菅原は5月13日、ソフトバンク戦(熊本県営藤崎台)で新人記録更新を懸けて登板、1イニング目は無失点に抑え、イニング跨ぎとなった2イニング目も、2死を取ったものの、そこからソフトバンク打線に3連打を浴びて失点を許し、惜しくも25年ぶりの新記録を逃した。

甲斐野央(ソフトバンク)2019年 13試合連続
その後、新人のデビューから連続試合無失点記録「10」の壁に挑戦したのが、ソフトバンクが2018年ドラフト1位指名した甲斐野央である。甲斐野は、東洋大の同期の投手である上茶谷大河(DeNAドラフト1位)、梅津晃大(中日ドラフト2位)と共に「東洋三羽烏」と呼ばれ、3人揃ってプロ入りしたが、甲斐野がいちばん早く、しかも開幕戦でいきなり出番が廻ってきた。
甲斐野は3月29日の西武戦(ヤフオクドーム)で、4-4の同点で迎えた延長10回から6番手としてマウンドに上がると、2回を投げて打者7人から5奪三振、無失点に抑えた。
すると、11回裏に、アルフレド・デスパイネのサヨナラ二塁打が飛び出し、甲斐野にプロ初勝利が転がり込んだ。
その後、甲斐野は登板する試合全てで無失点の好投を続け、4月24日のオリックス戦(ヤフオクドーム)は3連投となったが、1回を無失点に抑え、同じホークスの先輩である飯島らの持つ、デビューから10試合連続無失点の新人タイ記録をマークした。

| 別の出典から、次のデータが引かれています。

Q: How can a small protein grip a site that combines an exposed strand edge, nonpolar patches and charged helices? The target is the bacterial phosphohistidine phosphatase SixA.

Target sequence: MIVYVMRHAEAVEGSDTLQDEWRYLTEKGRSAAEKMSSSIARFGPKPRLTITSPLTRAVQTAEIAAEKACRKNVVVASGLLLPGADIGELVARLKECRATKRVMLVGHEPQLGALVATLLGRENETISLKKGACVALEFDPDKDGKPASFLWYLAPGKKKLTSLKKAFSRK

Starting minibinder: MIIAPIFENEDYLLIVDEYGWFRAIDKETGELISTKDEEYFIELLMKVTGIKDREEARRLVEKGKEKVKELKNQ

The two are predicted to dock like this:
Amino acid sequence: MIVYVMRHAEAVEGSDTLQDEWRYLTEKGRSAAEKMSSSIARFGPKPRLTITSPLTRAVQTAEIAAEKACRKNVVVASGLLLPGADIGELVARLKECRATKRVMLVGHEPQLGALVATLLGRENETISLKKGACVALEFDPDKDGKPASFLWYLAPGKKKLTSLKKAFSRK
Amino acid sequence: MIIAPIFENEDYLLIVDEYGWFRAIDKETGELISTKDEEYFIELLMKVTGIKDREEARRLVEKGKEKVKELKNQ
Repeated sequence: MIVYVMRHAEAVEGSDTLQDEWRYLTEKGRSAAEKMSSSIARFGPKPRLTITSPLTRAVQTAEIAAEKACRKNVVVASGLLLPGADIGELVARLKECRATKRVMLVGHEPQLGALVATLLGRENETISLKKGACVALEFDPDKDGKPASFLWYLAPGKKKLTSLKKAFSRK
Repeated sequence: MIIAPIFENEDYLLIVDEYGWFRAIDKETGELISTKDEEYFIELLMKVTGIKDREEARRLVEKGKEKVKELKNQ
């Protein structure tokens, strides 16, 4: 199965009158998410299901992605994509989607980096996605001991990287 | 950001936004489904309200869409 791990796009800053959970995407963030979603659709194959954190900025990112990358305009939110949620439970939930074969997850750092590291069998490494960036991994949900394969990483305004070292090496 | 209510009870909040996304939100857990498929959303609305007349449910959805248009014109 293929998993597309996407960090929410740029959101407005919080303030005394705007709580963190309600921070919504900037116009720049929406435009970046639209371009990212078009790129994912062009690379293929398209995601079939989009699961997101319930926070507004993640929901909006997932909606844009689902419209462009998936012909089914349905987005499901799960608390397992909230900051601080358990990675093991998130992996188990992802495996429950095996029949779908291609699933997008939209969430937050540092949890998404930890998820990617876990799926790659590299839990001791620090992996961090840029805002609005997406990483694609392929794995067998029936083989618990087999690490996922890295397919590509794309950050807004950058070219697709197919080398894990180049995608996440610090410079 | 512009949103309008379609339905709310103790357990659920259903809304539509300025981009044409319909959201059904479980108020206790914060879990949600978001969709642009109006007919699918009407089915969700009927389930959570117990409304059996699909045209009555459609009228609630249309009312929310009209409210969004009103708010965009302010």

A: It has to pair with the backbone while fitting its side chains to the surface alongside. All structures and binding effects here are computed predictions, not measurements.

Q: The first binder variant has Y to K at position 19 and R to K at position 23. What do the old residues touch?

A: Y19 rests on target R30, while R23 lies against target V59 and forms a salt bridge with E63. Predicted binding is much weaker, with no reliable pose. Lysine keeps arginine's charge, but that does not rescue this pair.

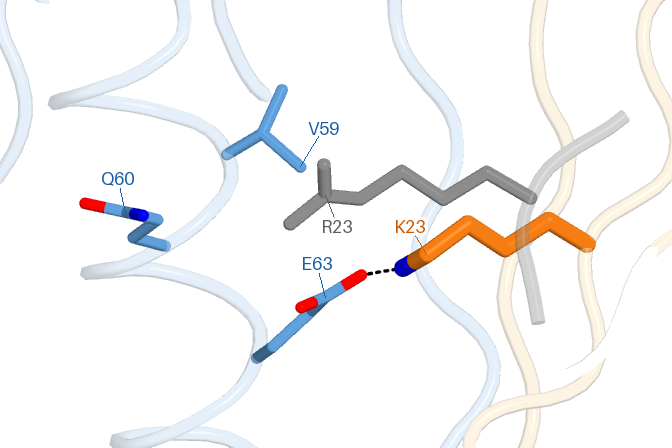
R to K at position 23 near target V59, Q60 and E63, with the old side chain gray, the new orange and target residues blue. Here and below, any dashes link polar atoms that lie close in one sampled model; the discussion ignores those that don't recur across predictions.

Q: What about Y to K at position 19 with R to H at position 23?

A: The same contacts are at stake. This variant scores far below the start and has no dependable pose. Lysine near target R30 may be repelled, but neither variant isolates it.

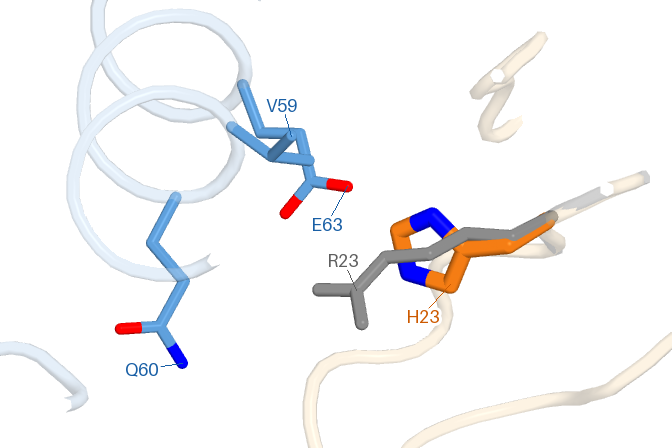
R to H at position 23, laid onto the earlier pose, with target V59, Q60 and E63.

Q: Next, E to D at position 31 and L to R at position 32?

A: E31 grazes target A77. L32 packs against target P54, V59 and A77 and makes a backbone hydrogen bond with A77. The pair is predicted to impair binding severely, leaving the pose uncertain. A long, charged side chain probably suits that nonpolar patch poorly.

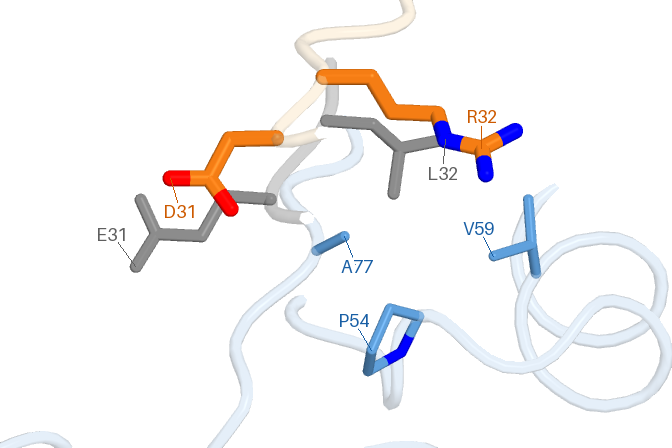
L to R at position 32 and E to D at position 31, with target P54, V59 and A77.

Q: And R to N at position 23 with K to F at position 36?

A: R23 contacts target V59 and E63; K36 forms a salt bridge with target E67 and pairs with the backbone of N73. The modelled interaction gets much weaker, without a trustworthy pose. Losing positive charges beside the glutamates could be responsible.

翌日4月25日のオリックス戦、0-0で迎えた9回1死一、二塁、4番・メネセスを迎えたところで、甲斐野は4連投のマウンドに上がった。まず、メネセスを空振り三振、続く後藤光尊をサードフライに打ち取り、ピンチを脱すると、11試合連続で無失点となり、27年ぶりに新人記録を塗り替えた。

その後、甲斐野は13試合連続無失点まで記録を伸ばし、その間、1勝10ホールドと抜群の好投を続けてきたが、プロ14試合目の登板となった5月3日、楽天戦(ヤフオクドーム)で2点リードの8回から登板、山下斐紹(現中日)に一発を浴び、ついにプロ入り初めて失点を許した。さらに、2死から茂木栄五郎にも同点弾を打たれた(チームは延長12回サヨナラ勝ち)。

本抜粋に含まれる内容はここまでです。